(Beginning of The data)

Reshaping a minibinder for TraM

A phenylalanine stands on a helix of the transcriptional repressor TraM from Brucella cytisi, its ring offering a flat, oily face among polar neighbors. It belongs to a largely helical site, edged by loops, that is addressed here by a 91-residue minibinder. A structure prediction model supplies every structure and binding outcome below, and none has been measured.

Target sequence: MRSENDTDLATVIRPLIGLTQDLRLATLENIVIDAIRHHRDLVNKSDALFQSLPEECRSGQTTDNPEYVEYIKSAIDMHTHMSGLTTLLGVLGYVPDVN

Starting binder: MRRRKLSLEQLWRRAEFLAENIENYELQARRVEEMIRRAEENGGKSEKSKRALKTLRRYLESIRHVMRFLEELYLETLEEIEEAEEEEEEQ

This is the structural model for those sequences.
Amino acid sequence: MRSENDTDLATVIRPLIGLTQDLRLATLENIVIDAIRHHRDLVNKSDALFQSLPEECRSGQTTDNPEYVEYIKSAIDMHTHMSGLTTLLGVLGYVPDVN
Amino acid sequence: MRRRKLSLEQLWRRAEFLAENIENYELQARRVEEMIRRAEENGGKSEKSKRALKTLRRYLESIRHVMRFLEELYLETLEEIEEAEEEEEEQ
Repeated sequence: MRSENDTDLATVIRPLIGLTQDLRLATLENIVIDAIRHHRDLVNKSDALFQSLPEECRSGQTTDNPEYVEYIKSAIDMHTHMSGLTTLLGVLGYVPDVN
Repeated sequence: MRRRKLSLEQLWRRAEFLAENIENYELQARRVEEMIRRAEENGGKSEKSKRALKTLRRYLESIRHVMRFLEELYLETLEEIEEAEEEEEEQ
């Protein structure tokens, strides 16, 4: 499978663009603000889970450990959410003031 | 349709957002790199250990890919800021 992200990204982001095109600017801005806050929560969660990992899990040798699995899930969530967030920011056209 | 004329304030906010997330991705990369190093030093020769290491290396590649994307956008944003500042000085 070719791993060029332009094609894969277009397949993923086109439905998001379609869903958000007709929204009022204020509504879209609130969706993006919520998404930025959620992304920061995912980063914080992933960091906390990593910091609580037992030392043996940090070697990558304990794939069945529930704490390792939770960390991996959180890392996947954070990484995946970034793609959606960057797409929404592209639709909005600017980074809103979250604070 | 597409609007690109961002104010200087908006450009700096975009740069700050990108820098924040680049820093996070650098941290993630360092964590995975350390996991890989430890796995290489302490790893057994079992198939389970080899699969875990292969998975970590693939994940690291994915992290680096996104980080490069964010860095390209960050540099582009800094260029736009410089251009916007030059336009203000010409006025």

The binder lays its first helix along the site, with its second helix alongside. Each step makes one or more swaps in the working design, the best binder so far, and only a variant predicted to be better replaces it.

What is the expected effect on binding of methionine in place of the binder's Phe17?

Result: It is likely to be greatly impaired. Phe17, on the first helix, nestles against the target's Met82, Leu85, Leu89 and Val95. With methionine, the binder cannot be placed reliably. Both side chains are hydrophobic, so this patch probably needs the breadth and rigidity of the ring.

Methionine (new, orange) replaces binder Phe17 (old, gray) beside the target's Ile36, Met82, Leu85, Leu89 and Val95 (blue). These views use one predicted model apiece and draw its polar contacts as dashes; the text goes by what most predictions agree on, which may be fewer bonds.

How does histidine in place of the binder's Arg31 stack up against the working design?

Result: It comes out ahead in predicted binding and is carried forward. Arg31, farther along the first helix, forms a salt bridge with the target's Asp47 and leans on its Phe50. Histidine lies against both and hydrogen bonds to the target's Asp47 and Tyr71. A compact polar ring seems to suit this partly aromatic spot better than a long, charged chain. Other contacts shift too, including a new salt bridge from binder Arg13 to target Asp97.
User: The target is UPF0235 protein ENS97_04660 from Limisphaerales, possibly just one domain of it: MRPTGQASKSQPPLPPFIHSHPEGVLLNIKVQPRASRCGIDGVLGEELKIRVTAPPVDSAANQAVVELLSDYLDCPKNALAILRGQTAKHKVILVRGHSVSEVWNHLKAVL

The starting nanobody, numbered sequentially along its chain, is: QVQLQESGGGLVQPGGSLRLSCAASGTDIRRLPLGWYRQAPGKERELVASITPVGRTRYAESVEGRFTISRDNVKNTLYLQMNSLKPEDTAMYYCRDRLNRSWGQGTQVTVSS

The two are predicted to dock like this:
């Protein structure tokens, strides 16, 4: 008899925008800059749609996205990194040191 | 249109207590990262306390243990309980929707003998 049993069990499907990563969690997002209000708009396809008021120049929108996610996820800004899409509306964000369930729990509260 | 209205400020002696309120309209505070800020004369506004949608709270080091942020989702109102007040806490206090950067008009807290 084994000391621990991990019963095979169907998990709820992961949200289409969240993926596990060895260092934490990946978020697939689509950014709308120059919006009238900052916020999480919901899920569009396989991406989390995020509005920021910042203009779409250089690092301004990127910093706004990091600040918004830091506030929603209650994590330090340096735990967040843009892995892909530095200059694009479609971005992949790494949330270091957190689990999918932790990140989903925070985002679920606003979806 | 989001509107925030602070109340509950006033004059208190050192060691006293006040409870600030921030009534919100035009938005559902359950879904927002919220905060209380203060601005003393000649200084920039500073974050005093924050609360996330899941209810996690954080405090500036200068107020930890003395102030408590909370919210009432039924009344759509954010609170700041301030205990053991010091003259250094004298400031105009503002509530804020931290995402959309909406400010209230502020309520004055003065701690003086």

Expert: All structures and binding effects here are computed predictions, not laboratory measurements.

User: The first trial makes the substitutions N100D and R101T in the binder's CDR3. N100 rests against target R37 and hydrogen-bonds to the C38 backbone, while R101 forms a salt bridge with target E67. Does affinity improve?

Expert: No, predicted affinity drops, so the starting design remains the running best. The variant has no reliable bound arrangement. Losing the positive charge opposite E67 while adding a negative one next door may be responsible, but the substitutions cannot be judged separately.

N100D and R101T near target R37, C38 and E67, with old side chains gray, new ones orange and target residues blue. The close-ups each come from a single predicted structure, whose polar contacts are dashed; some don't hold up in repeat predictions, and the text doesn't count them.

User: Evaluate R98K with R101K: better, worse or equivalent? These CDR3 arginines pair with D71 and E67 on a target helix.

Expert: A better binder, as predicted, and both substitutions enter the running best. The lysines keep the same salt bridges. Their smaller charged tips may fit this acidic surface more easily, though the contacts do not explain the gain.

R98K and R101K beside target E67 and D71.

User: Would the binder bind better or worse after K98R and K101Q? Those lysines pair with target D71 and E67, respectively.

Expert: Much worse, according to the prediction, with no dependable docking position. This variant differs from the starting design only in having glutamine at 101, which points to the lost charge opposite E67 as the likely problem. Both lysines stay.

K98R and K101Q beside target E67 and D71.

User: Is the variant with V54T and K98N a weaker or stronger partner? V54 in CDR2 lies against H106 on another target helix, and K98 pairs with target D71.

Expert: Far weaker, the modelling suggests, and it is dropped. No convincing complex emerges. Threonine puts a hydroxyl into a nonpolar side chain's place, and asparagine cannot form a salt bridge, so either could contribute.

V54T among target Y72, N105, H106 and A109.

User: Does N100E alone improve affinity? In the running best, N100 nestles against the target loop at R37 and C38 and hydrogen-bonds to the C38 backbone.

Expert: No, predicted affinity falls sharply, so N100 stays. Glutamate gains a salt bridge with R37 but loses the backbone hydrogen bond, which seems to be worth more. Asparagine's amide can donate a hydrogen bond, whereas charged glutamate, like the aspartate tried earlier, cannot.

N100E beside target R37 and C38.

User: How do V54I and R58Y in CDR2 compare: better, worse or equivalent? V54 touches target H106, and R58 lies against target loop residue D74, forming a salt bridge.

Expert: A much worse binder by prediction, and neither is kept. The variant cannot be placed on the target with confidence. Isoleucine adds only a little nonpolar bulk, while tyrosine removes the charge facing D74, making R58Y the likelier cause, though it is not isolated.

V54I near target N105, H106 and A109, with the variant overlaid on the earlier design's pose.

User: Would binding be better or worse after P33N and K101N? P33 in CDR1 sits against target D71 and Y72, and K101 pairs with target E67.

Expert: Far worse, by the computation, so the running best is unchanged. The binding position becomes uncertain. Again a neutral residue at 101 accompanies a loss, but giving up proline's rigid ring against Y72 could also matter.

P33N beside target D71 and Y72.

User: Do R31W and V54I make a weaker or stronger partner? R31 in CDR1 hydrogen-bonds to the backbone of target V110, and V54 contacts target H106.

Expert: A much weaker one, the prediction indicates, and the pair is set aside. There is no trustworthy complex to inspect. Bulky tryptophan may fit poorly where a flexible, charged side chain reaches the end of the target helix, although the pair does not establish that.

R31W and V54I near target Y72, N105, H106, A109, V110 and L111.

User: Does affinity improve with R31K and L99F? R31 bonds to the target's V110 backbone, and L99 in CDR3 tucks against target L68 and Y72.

(End of The data)

**Exercise requirements**: Search the data for the word "complex" and copy each line where it appears.

**Output**:
Expert: Far weaker, the modelling suggests, and it is dropped. No convincing complex emerges. Threonine puts a hydroxyl into a nonpolar side chain's place, and asparagine cannot form a salt bridge, so either could contribute.
Expert: A much weaker one, the prediction indicates, and the pair is set aside. There is no trustworthy complex to inspect. Bulky tryptophan may fit poorly where a flexible, charged side chain reaches the end of the target helix, although the pair does not establish that.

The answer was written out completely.